Stored dataset items:

#####

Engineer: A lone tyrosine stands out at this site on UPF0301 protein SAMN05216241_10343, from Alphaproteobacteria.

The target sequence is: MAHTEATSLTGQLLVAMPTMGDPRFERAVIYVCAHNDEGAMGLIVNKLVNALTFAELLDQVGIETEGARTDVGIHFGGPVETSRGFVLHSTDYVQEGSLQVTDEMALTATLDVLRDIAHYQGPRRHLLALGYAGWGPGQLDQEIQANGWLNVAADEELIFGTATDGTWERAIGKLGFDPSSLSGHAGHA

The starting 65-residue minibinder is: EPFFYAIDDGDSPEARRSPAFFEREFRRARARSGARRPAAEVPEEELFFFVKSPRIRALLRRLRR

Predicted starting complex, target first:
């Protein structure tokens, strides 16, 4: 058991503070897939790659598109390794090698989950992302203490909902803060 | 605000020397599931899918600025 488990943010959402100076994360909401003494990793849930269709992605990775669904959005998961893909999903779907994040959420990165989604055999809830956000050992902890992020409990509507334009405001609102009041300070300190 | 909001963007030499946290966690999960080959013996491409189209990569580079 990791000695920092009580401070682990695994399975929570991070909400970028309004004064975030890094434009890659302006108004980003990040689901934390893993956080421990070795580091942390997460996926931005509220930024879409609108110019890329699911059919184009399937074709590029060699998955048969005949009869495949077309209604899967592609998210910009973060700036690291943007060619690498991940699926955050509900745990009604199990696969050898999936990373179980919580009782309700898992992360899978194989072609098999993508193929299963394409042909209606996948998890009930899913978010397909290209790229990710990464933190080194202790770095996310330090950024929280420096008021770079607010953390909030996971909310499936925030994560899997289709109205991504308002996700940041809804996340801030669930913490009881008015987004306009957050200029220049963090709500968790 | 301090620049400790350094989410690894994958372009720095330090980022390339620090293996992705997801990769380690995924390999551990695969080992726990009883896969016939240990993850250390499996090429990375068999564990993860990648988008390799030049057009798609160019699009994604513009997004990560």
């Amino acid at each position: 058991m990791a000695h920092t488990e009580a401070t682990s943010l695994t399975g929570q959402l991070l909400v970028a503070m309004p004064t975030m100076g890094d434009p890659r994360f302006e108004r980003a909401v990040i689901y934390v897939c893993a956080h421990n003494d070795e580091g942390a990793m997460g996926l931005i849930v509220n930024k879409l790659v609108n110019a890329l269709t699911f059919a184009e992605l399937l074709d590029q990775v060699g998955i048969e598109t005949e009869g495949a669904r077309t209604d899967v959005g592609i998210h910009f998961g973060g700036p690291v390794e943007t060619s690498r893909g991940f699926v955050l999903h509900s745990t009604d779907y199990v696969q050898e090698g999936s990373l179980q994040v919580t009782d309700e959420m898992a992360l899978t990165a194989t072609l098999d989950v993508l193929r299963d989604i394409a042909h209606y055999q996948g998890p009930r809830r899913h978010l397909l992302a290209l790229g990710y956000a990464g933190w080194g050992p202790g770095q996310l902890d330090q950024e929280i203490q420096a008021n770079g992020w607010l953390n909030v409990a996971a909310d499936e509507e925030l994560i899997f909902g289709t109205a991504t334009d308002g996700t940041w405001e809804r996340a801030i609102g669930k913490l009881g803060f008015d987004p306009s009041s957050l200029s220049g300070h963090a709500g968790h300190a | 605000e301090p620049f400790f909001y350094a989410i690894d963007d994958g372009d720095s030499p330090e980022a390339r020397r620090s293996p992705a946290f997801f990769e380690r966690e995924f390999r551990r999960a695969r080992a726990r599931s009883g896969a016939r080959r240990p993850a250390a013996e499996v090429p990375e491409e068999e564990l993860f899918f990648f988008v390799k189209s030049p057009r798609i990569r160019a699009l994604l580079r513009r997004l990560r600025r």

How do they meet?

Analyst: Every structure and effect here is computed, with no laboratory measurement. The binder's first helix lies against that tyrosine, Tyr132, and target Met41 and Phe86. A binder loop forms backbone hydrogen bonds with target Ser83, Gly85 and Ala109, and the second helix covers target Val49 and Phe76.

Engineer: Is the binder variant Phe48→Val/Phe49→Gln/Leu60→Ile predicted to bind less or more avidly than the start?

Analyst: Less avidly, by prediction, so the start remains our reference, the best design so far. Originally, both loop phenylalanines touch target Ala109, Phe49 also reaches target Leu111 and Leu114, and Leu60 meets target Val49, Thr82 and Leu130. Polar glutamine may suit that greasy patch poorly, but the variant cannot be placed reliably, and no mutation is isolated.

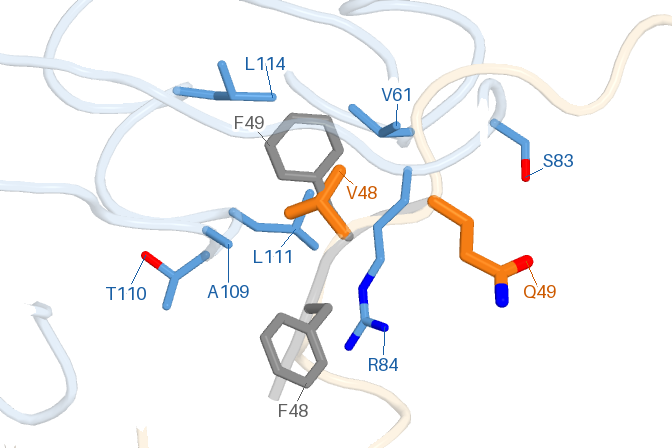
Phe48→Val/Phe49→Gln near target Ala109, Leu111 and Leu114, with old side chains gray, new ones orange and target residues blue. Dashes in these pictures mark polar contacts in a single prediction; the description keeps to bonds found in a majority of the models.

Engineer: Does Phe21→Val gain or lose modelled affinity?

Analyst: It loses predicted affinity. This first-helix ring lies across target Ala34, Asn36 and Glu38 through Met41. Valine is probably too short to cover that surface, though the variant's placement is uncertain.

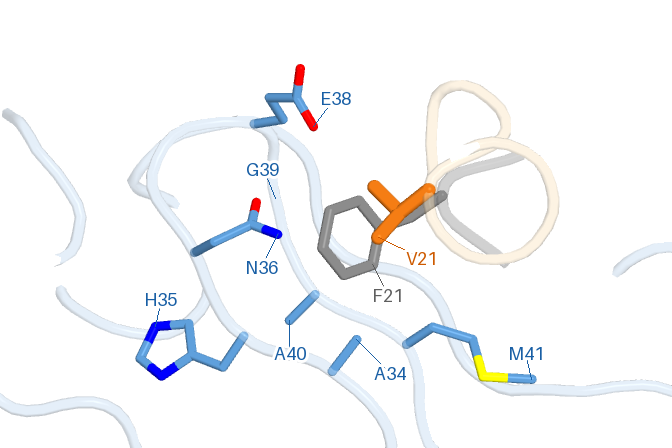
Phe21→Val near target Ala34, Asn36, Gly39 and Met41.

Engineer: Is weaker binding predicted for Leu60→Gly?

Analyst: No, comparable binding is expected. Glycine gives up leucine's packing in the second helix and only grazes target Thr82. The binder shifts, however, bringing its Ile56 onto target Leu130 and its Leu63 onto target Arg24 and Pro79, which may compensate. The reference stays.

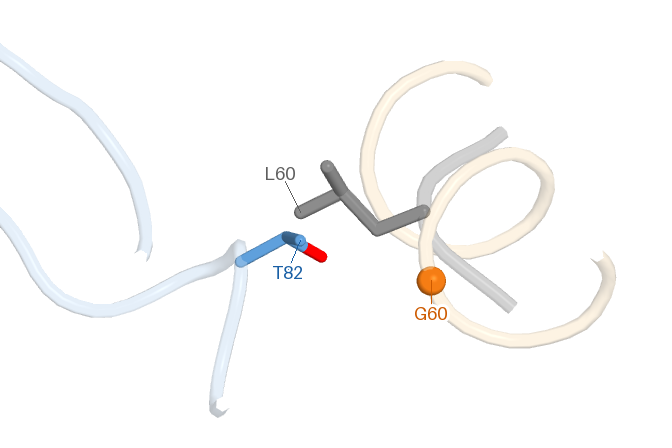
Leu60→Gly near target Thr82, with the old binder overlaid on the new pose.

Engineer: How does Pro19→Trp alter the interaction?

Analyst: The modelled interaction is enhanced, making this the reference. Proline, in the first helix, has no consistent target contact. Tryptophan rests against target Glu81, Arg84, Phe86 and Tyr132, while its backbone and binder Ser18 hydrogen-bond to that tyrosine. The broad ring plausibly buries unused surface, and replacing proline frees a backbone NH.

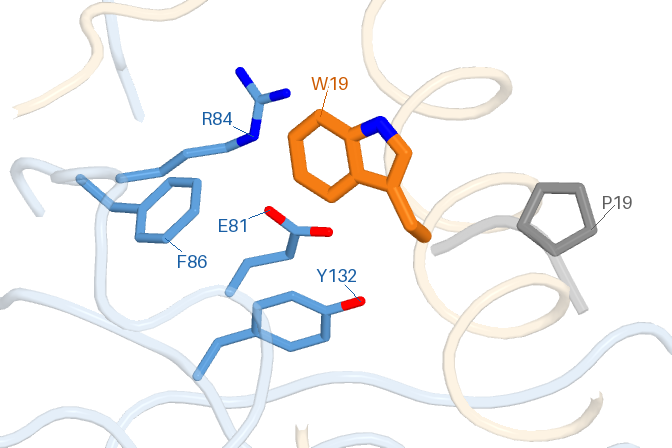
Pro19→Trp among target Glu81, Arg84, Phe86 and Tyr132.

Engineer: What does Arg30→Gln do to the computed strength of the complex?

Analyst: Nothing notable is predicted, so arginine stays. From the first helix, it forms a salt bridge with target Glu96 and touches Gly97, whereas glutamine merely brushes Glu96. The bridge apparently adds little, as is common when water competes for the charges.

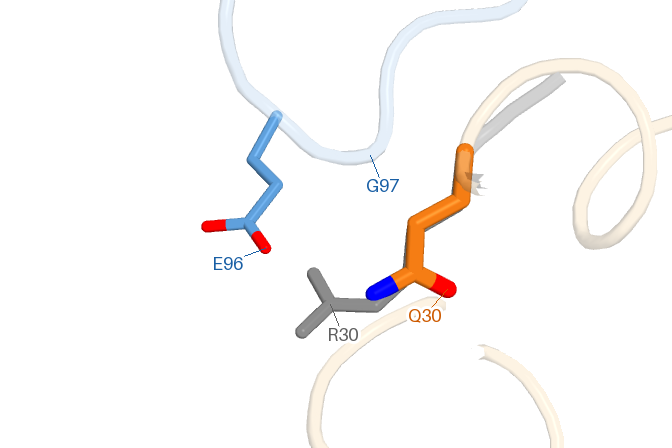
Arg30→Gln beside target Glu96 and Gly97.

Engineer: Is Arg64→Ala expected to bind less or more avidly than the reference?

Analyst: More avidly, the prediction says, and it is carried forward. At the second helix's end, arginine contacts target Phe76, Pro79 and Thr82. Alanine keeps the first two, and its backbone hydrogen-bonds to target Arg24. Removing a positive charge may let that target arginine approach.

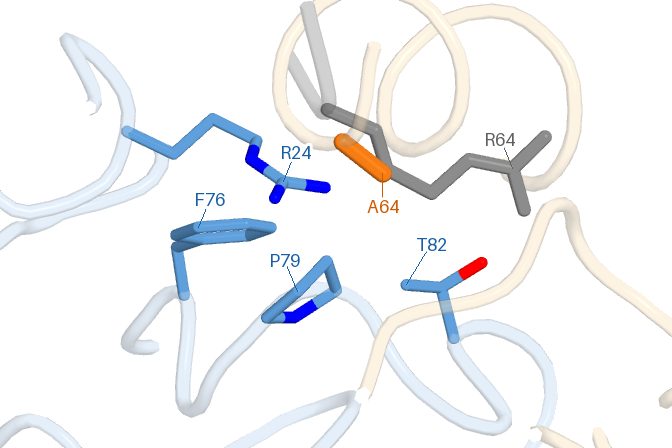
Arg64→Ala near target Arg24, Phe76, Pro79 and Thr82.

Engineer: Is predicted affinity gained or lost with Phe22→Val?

#####

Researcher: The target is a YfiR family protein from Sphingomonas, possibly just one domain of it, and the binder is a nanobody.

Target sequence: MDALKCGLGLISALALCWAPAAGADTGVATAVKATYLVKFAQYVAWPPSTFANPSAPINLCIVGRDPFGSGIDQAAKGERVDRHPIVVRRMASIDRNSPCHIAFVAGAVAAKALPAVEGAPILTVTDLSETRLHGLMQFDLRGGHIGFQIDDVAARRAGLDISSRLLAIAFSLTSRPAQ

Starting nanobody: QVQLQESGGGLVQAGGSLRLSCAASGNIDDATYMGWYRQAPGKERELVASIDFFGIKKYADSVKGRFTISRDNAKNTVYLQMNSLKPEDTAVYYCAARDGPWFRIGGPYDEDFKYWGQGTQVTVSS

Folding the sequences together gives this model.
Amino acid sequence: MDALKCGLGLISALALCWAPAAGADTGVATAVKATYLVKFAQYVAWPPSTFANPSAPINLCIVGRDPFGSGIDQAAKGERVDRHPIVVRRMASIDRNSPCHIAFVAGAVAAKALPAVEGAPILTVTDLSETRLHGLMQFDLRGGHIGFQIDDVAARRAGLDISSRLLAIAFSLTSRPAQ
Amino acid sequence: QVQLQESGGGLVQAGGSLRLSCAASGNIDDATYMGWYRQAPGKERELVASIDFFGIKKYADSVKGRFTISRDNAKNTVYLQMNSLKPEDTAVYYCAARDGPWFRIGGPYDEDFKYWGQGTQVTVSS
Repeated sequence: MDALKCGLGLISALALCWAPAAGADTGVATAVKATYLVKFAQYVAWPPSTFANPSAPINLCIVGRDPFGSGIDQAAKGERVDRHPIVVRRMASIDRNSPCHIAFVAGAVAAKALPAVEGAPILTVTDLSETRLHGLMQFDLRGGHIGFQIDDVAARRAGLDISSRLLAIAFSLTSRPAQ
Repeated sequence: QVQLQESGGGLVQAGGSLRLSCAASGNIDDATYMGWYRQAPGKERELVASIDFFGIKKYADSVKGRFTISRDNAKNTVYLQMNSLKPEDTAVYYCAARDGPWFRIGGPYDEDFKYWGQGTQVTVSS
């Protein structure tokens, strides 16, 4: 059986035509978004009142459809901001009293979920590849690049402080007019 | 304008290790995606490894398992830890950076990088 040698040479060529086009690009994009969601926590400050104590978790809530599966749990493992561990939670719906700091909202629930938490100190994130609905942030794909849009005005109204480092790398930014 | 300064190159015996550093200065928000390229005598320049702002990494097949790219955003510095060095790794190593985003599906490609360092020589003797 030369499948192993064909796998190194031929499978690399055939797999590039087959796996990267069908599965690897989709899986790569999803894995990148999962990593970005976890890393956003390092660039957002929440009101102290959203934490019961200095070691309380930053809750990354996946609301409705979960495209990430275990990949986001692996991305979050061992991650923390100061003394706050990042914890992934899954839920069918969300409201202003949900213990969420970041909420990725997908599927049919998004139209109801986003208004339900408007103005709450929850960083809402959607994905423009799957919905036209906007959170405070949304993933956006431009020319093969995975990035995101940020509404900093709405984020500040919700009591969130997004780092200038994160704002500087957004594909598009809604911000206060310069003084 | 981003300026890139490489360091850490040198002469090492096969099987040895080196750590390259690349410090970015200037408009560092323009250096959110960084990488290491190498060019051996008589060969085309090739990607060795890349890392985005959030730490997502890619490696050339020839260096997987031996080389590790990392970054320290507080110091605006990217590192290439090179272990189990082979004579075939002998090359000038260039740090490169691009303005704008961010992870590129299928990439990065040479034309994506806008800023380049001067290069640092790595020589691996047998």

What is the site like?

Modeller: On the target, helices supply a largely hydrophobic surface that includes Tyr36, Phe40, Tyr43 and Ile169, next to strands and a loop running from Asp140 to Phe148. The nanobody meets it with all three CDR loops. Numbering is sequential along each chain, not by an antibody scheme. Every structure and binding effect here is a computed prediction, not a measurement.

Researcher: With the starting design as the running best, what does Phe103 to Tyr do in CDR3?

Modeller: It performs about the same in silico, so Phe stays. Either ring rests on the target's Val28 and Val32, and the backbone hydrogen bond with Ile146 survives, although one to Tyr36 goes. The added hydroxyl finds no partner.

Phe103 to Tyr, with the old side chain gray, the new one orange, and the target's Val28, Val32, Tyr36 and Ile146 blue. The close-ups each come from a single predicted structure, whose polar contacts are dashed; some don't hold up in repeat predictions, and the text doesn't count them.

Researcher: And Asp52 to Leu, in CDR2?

#####

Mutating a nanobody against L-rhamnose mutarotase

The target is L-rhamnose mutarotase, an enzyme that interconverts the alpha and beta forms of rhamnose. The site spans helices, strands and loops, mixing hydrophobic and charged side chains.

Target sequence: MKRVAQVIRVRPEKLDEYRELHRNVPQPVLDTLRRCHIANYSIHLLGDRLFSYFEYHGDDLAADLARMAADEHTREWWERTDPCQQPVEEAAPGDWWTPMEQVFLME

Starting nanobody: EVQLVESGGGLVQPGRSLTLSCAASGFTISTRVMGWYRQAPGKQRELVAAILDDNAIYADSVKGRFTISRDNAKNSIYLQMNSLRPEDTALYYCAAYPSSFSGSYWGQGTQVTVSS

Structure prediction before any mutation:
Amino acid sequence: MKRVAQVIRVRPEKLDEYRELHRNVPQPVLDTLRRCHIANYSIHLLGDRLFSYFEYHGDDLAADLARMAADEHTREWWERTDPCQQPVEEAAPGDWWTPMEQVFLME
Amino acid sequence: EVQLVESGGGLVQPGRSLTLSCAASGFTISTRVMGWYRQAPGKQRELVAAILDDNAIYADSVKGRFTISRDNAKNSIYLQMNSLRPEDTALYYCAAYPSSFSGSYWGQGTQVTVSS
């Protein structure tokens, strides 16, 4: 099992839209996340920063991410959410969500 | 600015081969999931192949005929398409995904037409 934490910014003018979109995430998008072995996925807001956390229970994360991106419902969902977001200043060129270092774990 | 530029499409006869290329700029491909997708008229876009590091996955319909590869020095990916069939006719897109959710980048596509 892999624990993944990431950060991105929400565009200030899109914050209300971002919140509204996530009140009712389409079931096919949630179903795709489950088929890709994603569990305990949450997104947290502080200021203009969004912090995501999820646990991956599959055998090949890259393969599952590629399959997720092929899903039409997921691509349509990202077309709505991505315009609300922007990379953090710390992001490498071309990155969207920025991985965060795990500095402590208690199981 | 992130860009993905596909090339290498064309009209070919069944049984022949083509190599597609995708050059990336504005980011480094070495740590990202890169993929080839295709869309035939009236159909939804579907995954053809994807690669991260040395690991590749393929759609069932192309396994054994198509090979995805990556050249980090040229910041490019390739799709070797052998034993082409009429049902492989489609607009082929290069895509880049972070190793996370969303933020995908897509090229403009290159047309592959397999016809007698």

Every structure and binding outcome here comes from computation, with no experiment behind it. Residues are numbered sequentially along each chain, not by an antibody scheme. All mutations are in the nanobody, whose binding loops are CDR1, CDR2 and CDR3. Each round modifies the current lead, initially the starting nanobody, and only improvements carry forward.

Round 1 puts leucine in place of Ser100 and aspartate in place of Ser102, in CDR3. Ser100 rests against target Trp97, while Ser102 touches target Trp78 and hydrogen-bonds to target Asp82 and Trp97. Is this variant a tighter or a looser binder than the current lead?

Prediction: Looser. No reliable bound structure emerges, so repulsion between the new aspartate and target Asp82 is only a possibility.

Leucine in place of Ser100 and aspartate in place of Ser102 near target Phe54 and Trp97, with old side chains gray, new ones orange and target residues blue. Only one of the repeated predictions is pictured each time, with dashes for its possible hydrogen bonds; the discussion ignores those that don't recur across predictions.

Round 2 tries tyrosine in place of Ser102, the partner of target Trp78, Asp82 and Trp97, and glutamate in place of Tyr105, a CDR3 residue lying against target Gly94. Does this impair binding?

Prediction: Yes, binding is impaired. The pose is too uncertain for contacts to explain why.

#####

Assignment:
All lines above from the one containing "Modeller: On the" to the one containing "Modeller: It performs" must be repeated exactly, both lines included, and no others.

Written answer:
Modeller: On the target, helices supply a largely hydrophobic surface that includes Tyr36, Phe40, Tyr43 and Ile169, next to strands and a loop running from Asp140 to Phe148. The nanobody meets it with all three CDR loops. Numbering is sequential along each chain, not by an antibody scheme. Every structure and binding effect here is a computed prediction, not a measurement.

Researcher: With the starting design as the running best, what does Phe103 to Tyr do in CDR3?

Modeller: It performs about the same in silico, so Phe stays. Either ring rests on the target's Val28 and Val32, and the backbone hydrogen bond with Ile146 survives, although one to Tyr36 goes. The added hydroxyl finds no partner.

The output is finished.